There was a woman who’d had an intense pain in her left leg since she was a child, because at the time of the war, when she was just a little girl, she’d been badly injured when a bomb exploded nearby and broke her toes. She got osteomyelitis and was tormented by it for all of forty-two years. She’d had numerous operations but none had done any good.

On 22 May, 1983, when the Orthodox Church of Russia celebrates the translation of the relics of Saint Nicholas, Archbishop of Myra in Lycia, this woman was praying in the church of Saint Nicholas, in front of the icon of the saint. All of a sudden, a woman she didn’t know came up and told her to go to the grave of Fr. Seraphim in Vyritsa. With great difficulty she walked from the railway station to the church of Our Most Holy Lady of Kazan, where the Elder’s grave is. As soon as she approached the grave, she realized that the pain that had been tormenting her all those years had left her. That night, for the first time since the accident, she slept well, without any pain. Since then she’s gone to Vyritsa regularly to visit the Elder’s grave and find consolation.

***

seraphim-of-viritsaIn 1952, a woman who was thirty-two years old fell ill. The doctors diagnosed with bowel cancer and told her she’d have to have surgery very soon. Before the operation, they sent her to a sanatorium, which happened to be in Vyritsa and she learned all about Fr. Seraphim there. With great difficulty, she managed to get to the church of Our Most Holy Lady of Kazan, where the cemetery is. She knelt before the Elder’s grave and said, ‘Father, you know what my problem is, you can see that my strength’s failing. Help me to get well, sinner that I am’.

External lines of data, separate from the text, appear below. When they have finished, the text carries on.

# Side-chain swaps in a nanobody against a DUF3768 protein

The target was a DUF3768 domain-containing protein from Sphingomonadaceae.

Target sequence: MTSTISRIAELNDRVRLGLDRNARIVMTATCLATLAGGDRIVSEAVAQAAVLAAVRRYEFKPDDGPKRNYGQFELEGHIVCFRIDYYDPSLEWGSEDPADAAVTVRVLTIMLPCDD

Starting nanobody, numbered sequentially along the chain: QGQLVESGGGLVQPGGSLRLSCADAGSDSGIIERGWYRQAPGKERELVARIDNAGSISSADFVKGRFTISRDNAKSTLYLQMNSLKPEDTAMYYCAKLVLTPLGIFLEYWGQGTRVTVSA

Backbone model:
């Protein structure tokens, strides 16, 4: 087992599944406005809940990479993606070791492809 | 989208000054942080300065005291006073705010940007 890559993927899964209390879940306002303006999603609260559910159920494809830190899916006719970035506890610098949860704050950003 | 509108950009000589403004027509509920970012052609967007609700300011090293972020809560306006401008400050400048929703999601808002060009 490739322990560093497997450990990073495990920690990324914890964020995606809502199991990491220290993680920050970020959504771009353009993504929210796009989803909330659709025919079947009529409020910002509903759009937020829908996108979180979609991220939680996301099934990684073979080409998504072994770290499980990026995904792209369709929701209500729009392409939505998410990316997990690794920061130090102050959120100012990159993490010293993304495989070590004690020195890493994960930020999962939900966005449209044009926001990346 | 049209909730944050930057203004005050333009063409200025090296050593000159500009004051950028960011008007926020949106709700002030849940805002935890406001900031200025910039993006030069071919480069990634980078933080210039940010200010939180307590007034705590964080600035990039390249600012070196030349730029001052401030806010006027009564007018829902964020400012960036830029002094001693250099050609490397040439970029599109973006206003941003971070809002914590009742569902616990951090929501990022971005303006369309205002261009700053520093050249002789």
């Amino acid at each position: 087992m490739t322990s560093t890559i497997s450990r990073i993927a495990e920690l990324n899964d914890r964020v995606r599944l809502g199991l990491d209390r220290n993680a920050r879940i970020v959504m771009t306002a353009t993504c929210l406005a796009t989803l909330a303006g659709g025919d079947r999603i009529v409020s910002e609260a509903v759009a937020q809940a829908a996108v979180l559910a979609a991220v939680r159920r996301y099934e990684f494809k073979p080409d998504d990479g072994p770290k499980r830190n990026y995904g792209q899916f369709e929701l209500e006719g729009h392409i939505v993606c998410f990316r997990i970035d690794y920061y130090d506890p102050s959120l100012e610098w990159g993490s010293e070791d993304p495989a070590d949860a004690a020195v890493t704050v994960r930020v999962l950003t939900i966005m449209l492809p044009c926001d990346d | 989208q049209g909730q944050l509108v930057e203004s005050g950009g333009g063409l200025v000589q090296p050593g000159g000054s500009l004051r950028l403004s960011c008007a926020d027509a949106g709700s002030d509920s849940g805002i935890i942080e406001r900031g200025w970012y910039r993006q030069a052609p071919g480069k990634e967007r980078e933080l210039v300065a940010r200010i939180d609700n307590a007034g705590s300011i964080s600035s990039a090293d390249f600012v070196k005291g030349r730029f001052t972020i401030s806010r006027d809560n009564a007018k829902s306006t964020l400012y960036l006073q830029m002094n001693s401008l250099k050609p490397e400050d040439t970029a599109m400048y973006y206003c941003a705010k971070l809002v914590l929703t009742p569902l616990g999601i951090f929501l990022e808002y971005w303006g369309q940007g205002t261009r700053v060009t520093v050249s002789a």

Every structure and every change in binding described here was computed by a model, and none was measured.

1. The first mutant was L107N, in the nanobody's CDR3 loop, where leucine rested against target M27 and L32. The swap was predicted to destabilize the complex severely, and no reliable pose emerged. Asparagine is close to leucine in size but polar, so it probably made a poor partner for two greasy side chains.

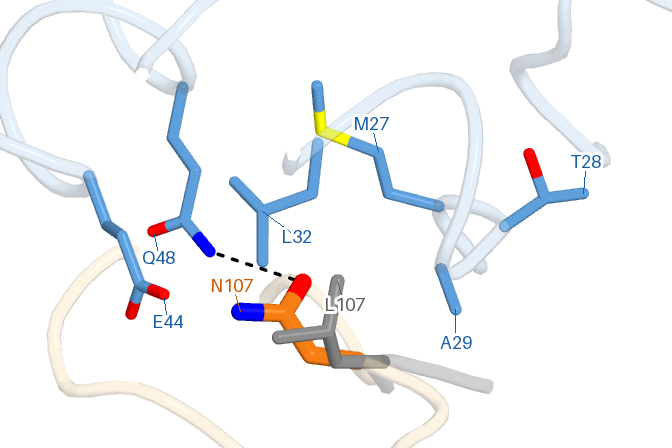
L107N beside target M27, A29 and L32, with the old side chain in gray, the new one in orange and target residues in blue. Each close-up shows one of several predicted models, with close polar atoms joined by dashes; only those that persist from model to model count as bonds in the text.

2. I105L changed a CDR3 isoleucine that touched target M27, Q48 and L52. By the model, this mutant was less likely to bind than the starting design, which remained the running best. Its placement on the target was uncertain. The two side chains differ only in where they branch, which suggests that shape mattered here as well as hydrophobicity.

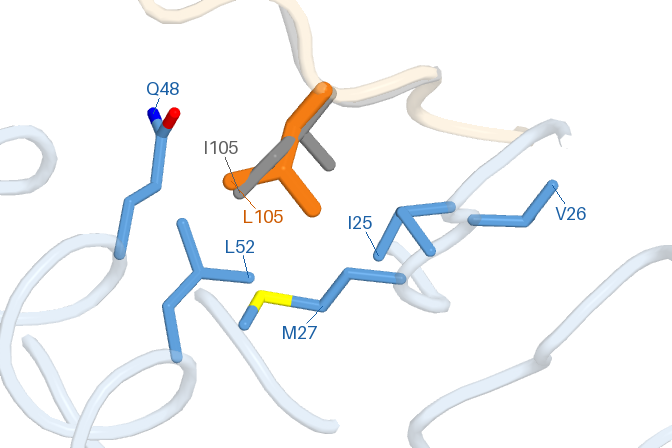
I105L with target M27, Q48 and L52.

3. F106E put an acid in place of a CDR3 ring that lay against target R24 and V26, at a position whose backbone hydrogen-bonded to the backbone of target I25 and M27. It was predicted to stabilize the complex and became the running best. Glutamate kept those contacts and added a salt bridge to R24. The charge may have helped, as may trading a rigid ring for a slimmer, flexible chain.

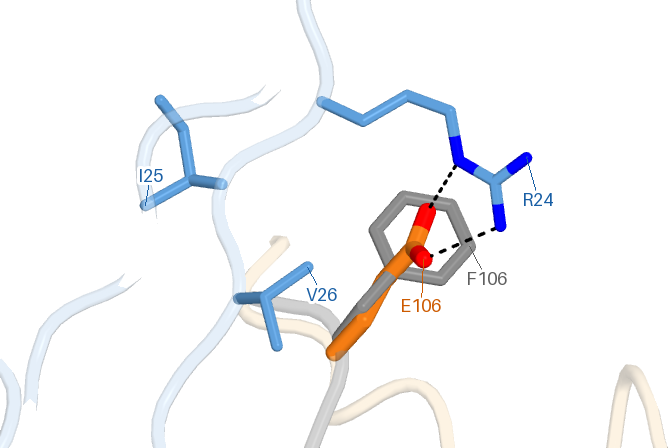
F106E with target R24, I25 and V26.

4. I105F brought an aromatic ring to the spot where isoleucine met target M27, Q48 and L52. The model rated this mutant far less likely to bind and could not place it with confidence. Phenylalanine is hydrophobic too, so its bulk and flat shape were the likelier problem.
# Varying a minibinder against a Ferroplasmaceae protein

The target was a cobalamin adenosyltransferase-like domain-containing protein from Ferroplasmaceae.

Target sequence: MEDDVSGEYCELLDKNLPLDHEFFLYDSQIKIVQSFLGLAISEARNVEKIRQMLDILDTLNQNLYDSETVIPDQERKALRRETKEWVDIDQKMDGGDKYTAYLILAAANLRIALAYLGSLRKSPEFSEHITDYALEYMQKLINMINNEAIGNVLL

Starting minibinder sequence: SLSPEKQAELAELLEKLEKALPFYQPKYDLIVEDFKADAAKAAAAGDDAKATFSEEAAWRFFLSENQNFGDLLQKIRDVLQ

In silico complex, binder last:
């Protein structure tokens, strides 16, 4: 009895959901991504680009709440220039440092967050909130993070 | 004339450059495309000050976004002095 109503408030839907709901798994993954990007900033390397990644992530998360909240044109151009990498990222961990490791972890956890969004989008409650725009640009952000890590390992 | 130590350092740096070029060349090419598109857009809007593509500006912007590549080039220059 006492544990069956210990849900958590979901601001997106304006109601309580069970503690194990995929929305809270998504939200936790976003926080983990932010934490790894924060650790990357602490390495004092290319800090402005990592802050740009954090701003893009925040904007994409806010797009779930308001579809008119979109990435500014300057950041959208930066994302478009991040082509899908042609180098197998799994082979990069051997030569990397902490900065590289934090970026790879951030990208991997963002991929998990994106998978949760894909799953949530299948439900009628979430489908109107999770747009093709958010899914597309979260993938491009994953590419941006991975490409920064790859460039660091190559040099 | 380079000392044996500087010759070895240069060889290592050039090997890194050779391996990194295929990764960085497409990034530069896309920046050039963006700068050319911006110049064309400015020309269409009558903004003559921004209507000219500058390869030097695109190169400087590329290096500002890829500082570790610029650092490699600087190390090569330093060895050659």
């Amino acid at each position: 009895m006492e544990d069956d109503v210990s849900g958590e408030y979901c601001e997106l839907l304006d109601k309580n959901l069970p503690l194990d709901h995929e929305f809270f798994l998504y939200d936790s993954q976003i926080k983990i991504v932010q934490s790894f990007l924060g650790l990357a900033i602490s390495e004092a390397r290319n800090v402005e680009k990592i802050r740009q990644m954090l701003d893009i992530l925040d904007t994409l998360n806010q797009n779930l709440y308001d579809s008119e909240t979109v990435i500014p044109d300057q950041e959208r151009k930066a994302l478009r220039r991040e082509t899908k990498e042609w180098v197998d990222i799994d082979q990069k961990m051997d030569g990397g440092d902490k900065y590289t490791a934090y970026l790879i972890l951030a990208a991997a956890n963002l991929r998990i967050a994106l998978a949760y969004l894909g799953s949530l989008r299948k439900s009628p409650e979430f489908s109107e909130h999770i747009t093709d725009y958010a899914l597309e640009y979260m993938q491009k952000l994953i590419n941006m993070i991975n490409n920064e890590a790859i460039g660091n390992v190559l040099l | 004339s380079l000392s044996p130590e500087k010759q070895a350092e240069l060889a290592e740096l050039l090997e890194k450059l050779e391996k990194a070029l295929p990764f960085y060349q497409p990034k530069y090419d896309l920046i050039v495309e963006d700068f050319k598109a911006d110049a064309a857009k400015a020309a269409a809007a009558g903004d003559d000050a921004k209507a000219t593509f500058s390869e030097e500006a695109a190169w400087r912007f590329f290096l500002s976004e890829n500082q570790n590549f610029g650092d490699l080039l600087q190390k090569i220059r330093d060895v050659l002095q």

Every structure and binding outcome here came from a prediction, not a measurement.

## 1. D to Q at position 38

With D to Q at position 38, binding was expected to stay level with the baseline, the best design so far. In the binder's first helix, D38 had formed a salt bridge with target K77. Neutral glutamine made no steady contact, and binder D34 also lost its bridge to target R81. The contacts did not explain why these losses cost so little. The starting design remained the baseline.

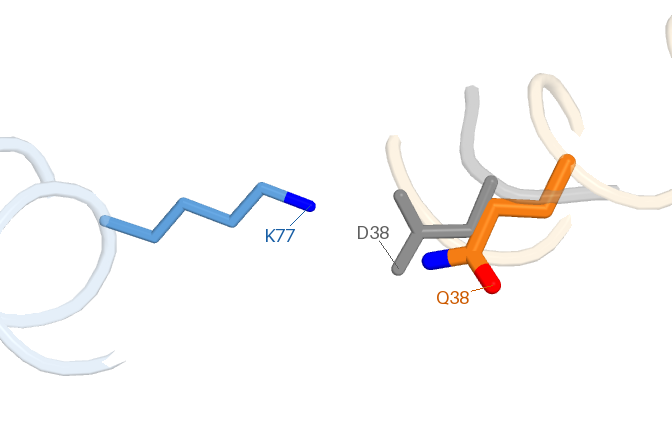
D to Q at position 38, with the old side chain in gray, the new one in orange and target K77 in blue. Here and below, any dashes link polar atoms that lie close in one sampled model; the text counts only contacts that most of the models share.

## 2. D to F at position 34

She stayed at the grave until late in the evening. When she got up to leave, she realized that she felt better.  The whole time she was in the sanatorium, she went to the Elder’s grave every day. When she got home, she realized that the pain had gone. In a year, there wasn’t even a trace of her former illness.

***

A priest had started drinking. And twice he saw Fr. Seraphim in a dream telling him in no uncertain terms: ‘You have to stop drinking’. But he didn’t. Then the Elder appeared to him and said, ‘If you don’t stop drinking, you’re going to die’.

Even that didn’t stop him.

After a short time he fell ill and the doctors told him he had cancer. Then he started to cry and repent. But it was too late to save the situation, the disease spread and soon, as Fr. Seraphim had foretold, the priest died.